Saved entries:
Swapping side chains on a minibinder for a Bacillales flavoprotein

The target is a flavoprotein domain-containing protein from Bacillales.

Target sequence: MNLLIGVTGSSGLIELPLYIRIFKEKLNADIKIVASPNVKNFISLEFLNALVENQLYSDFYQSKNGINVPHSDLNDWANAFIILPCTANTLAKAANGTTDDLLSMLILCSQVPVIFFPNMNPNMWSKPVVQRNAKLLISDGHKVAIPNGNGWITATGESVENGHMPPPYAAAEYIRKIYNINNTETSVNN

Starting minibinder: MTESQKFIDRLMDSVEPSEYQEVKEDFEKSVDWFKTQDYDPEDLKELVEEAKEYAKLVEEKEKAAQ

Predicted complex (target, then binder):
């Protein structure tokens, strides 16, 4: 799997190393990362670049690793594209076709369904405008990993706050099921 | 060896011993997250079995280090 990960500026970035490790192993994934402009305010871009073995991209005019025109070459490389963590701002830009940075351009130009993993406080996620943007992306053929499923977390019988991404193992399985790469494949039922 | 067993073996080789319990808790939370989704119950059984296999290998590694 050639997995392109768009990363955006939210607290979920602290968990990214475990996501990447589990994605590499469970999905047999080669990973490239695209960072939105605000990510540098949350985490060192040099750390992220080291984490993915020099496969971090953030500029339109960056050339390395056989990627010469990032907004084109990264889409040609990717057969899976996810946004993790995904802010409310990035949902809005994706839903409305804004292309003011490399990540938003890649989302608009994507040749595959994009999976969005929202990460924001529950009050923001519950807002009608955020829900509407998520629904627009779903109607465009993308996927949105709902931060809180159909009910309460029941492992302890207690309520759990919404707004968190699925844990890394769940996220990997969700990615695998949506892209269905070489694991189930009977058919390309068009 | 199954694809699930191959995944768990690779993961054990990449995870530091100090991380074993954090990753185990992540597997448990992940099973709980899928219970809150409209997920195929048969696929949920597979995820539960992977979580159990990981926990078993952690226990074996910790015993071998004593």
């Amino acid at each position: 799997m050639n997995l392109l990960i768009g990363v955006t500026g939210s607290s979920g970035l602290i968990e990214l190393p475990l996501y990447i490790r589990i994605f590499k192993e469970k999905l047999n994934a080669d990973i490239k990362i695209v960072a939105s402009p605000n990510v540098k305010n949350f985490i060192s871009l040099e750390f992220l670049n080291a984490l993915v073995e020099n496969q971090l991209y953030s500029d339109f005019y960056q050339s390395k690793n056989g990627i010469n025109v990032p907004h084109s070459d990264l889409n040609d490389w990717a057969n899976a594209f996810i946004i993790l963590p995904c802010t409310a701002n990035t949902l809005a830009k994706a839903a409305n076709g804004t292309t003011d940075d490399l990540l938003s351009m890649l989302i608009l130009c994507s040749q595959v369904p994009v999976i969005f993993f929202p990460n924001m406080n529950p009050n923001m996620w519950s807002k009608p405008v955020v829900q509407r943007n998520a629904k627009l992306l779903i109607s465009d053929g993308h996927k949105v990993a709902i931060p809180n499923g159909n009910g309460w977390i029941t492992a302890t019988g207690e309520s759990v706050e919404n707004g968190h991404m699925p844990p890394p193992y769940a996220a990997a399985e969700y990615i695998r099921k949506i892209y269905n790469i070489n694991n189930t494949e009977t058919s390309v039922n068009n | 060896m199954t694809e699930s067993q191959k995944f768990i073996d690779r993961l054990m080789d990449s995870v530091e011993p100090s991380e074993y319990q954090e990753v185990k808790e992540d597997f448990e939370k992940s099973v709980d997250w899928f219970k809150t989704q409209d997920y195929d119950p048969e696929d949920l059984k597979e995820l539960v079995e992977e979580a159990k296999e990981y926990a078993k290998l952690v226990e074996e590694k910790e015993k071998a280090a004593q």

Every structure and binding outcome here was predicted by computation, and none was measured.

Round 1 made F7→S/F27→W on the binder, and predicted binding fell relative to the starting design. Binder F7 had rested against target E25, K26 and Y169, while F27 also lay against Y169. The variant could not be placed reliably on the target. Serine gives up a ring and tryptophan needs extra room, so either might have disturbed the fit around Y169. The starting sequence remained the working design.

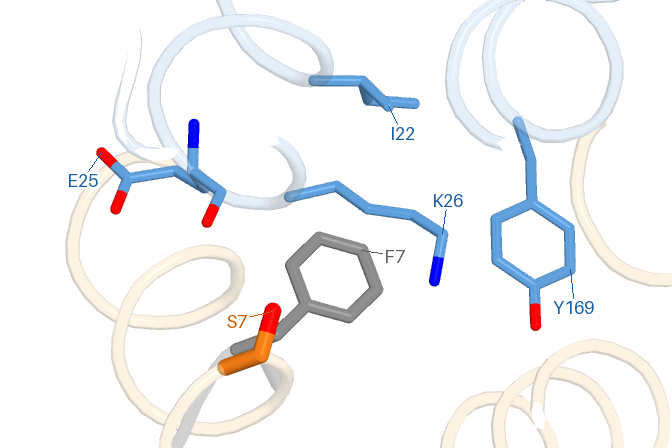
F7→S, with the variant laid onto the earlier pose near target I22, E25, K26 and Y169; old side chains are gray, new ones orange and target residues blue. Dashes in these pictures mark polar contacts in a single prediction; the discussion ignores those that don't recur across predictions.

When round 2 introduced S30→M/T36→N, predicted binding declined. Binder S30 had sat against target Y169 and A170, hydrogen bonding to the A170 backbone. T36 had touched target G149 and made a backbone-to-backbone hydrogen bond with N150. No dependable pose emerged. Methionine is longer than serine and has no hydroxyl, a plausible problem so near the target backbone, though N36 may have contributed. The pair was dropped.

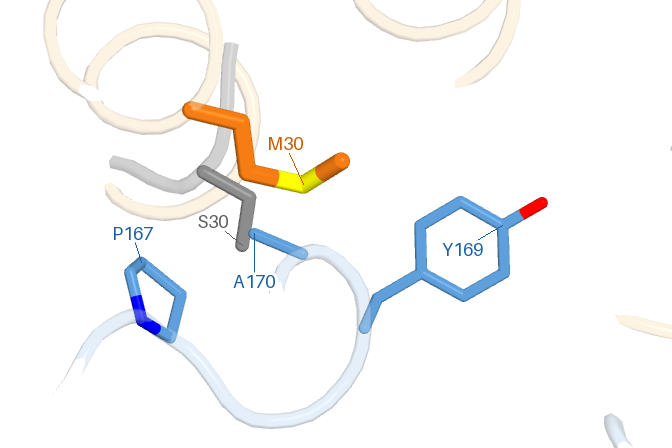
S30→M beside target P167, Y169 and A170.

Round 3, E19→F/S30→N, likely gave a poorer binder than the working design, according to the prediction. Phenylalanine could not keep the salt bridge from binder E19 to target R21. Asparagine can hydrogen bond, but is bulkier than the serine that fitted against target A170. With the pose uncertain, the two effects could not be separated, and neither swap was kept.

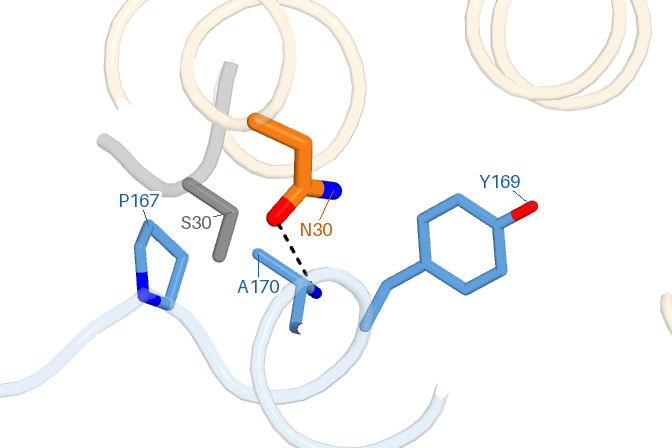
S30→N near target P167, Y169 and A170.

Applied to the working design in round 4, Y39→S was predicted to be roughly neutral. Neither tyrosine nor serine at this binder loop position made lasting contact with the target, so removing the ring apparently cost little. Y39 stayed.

• [Exercise]: Drop every picture, then write out the remaining entries above exactly as they appear.

• [Solution to the problem]:
Swapping side chains on a minibinder for a Bacillales flavoprotein

The target is a flavoprotein domain-containing protein from Bacillales.

Target sequence: MNLLIGVTGSSGLIELPLYIRIFKEKLNADIKIVASPNVKNFISLEFLNALVENQLYSDFYQSKNGINVPHSDLNDWANAFIILPCTANTLAKAANGTTDDLLSMLILCSQVPVIFFPNMNPNMWSKPVVQRNAKLLISDGHKVAIPNGNGWITATGESVENGHMPPPYAAAEYIRKIYNINNTETSVNN

Starting minibinder: MTESQKFIDRLMDSVEPSEYQEVKEDFEKSVDWFKTQDYDPEDLKELVEEAKEYAKLVEEKEKAAQ

Predicted complex (target, then binder):
């Protein structure tokens, strides 16, 4: 799997190393990362670049690793594209076709369904405008990993706050099921 | 060896011993997250079995280090 990960500026970035490790192993994934402009305010871009073995991209005019025109070459490389963590701002830009940075351009130009993993406080996620943007992306053929499923977390019988991404193992399985790469494949039922 | 067993073996080789319990808790939370989704119950059984296999290998590694 050639997995392109768009990363955006939210607290979920602290968990990214475990996501990447589990994605590499469970999905047999080669990973490239695209960072939105605000990510540098949350985490060192040099750390992220080291984490993915020099496969971090953030500029339109960056050339390395056989990627010469990032907004084109990264889409040609990717057969899976996810946004993790995904802010409310990035949902809005994706839903409305804004292309003011490399990540938003890649989302608009994507040749595959994009999976969005929202990460924001529950009050923001519950807002009608955020829900509407998520629904627009779903109607465009993308996927949105709902931060809180159909009910309460029941492992302890207690309520759990919404707004968190699925844990890394769940996220990997969700990615695998949506892209269905070489694991189930009977058919390309068009 | 199954694809699930191959995944768990690779993961054990990449995870530091100090991380074993954090990753185990992540597997448990992940099973709980899928219970809150409209997920195929048969696929949920597979995820539960992977979580159990990981926990078993952690226990074996910790015993071998004593």
């Amino acid at each position: 799997m050639n997995l392109l990960i768009g990363v955006t500026g939210s607290s979920g970035l602290i968990e990214l190393p475990l996501y990447i490790r589990i994605f590499k192993e469970k999905l047999n994934a080669d990973i490239k990362i695209v960072a939105s402009p605000n990510v540098k305010n949350f985490i060192s871009l040099e750390f992220l670049n080291a984490l993915v073995e020099n496969q971090l991209y953030s500029d339109f005019y960056q050339s390395k690793n056989g990627i010469n025109v990032p907004h084109s070459d990264l889409n040609d490389w990717a057969n899976a594209f996810i946004i993790l963590p995904c802010t409310a701002n990035t949902l809005a830009k994706a839903a409305n076709g804004t292309t003011d940075d490399l990540l938003s351009m890649l989302i608009l130009c994507s040749q595959v369904p994009v999976i969005f993993f929202p990460n924001m406080n529950p009050n923001m996620w519950s807002k009608p405008v955020v829900q509407r943007n998520a629904k627009l992306l779903i109607s465009d053929g993308h996927k949105v990993a709902i931060p809180n499923g159909n009910g309460w977390i029941t492992a302890t019988g207690e309520s759990v706050e919404n707004g968190h991404m699925p844990p890394p193992y769940a996220a990997a399985e969700y990615i695998r099921k949506i892209y269905n790469i070489n694991n189930t494949e009977t058919s390309v039922n068009n | 060896m199954t694809e699930s067993q191959k995944f768990i073996d690779r993961l054990m080789d990449s995870v530091e011993p100090s991380e074993y319990q954090e990753v185990k808790e992540d597997f448990e939370k992940s099973v709980d997250w899928f219970k809150t989704q409209d997920y195929d119950p048969e696929d949920l059984k597979e995820l539960v079995e992977e979580a159990k296999e990981y926990a078993k290998l952690v226990e074996e590694k910790e015993k071998a280090a004593q």

Every structure and binding outcome here was predicted by computation, and none was measured.

Round 1 made F7→S/F27→W on the binder, and predicted binding fell relative to the starting design. Binder F7 had rested against target E25, K26 and Y169, while F27 also lay against Y169. The variant could not be placed reliably on the target. Serine gives up a ring and tryptophan needs extra room, so either might have disturbed the fit around Y169. The starting sequence remained the working design.

F7→S, with the variant laid onto the earlier pose near target I22, E25, K26 and Y169; old side chains are gray, new ones orange and target residues blue. Dashes in these pictures mark polar contacts in a single prediction; the discussion ignores those that don't recur across predictions.

When round 2 introduced S30→M/T36→N, predicted binding declined. Binder S30 had sat against target Y169 and A170, hydrogen bonding to the A170 backbone. T36 had touched target G149 and made a backbone-to-backbone hydrogen bond with N150. No dependable pose emerged. Methionine is longer than serine and has no hydroxyl, a plausible problem so near the target backbone, though N36 may have contributed. The pair was dropped.

S30→M beside target P167, Y169 and A170.

Round 3, E19→F/S30→N, likely gave a poorer binder than the working design, according to the prediction. Phenylalanine could not keep the salt bridge from binder E19 to target R21. Asparagine can hydrogen bond, but is bulkier than the serine that fitted against target A170. With the pose uncertain, the two effects could not be separated, and neither swap was kept.

S30→N near target P167, Y169 and A170.

Applied to the working design in round 4, Y39→S was predicted to be roughly neutral. Neither tyrosine nor serine at this binder loop position made lasting contact with the target, so removing the ring apparently cost little. Y39 stayed.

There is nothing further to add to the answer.